Callus cultures may be utilized for plant regeneration, preparation of single-cell suspensions, protoplast isolation, and in genetic transformation studies. Callus derived cultures from medicinal plants are being much investigated and form an important source of plant secondary metabolites. Explant or the plant part that generates the callus is crucial in determining the nature of secondary metabolites formed in culture.
Single-Cell Culture
Culturing single cells derived from callus cultures or by mechanical or enzymatic isolation from plant material is called cell culture. Since they are totipotent and carry the required genetic information, by hormonal manipulation they may be induced to form roots, shoots, and thus regenerate into a complete plant in culture. Alternatively, when isolated single cells are placed in a conditioned medium, they undergo repeated division, multiply, and result in callus formation.
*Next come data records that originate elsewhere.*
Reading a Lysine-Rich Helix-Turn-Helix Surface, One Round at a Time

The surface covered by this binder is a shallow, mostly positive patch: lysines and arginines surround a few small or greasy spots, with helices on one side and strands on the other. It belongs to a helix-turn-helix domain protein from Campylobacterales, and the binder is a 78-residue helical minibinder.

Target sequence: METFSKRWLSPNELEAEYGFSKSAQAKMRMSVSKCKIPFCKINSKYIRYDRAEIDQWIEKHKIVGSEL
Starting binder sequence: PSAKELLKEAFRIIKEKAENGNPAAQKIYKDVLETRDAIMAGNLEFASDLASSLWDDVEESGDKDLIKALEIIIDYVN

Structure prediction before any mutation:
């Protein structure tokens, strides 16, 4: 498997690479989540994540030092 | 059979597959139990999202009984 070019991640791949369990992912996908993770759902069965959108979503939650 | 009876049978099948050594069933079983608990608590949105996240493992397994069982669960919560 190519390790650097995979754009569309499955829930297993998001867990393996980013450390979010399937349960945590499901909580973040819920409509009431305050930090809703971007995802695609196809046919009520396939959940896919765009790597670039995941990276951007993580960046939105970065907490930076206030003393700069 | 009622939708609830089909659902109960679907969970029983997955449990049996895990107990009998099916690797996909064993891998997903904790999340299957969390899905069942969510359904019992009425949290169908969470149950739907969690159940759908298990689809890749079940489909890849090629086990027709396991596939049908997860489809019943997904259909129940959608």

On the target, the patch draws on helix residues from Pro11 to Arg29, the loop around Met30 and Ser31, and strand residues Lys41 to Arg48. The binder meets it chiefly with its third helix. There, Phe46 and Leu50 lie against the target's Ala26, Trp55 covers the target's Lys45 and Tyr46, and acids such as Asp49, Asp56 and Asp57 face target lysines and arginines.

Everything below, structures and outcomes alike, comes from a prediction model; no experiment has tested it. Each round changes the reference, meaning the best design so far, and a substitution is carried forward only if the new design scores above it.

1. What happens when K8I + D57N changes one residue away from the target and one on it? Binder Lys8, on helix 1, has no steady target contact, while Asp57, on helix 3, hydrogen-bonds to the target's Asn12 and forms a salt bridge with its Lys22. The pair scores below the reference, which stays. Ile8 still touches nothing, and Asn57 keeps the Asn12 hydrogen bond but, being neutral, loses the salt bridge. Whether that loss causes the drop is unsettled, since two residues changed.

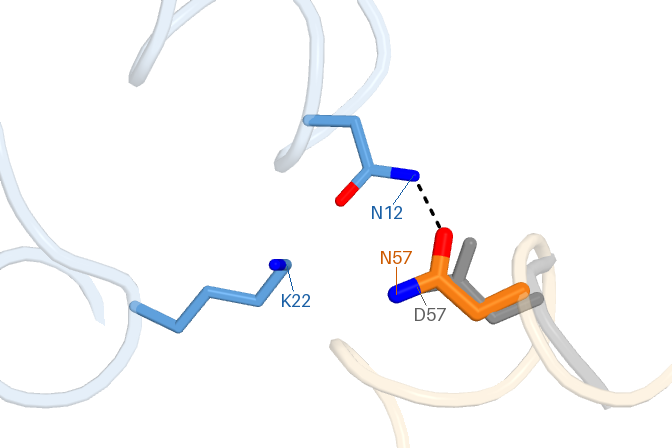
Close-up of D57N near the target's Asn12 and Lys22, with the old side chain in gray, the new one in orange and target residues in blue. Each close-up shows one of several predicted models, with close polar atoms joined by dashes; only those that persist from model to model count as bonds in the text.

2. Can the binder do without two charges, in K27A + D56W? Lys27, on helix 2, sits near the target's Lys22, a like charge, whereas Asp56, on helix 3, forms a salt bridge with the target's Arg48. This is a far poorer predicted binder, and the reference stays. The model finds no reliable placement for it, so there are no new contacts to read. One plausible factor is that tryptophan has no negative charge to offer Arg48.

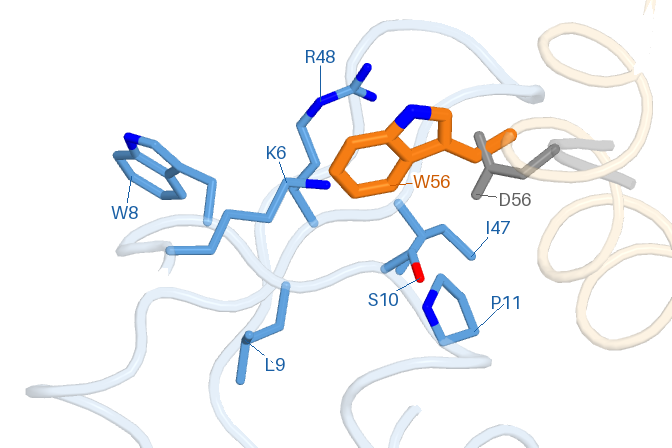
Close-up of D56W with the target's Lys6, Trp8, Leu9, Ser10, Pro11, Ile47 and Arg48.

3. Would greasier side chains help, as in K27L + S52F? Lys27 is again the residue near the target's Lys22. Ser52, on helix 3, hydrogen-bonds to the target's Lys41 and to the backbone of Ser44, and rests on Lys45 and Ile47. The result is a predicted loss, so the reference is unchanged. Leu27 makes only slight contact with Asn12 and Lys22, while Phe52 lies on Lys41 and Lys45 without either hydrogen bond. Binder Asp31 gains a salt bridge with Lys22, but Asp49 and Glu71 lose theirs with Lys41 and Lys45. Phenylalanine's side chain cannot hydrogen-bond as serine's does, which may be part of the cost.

When single cells are cultured in a conditioned liquid medium, they are called suspension cultures. In this way it is possible to culture them in large volume bioreactors similar to micro organisms and they can be maintained in continuous culture for the production of a range of high value, low volume phytochemicals. Unlike microbes, cell proliferation rates are much lower and they have a tendency to grow as aggregates. Also being fragile, dispersing aggregates in large volume liquid cultures requires special low-shear mixing techniques to prevent cell rupture. Free cell suspension cultures can be grown using the following techniques:
Batch Culture
It is a suspension culture of smaller volumes ranging from 100–250 ml, being agitated continuously to break aggregates of cells. Cells grow and multiply in medium constituted of limited amount of nutrients, after a lag period of cell acclimatization. Following an exponential growth and division phase, due to exhaustion of a nutrient, they fall into the stationary growth phase. As no further medium is added in each batch of cultured cells, it is a “closed” system and is generally used for initiating single-cell cultures. Such cultures may be subcultured by transferring aliquots into fresh medium. Such repeated culturing may generate a fine suspension of cells.
Continuous Culture
Here cells are grown in suspension in media that is limited in quantity with respect to one nutrient. Since cell growth is limited by this nutrient, before its exhaustion, fresh medium is added to this limiting nutrient. Growth of cells in culture is thus continuous. When the old medium is withdrawn, if cells are separated and added back to culture, it is a “closed continuous culture.” However, with addition of medium, there is withdrawal of suspension, without adding back cells, it is an “open continuous culture.” Here the medium input and culture harvest are so balanced that cells are in a constant submaximal growth rate continuously. When media addition is determined by constant level of a particular nutrient, the culture is a “chemostat.” If, however, media addition is intermittent, as and when the turbidity of the culture is enhanced due to an increase in number of steadily growing cells, it is called a “turbidostat” culture.
Protoplast Culture
Protoplasts are cells without cell walls. Though they may be isolated directly from any plant part such as young leaf, root, stem, seedling, pollen grains, petals and embryo sac, leaf mesophyll cells and cells from suspension culture are convenient for protoplast isolation. Several enzymatic and mechanical means are employed for stripping the cells of their cell wall. Such protoplasts, almost spherical in shape may be cultured by plating them on agar. The pinocytic activity, that is, the ability to take up extracellular material and totipotency make them ideal research tools for both fundamental studies in cell biology and applications based on somatic hybridization and genetic engineering.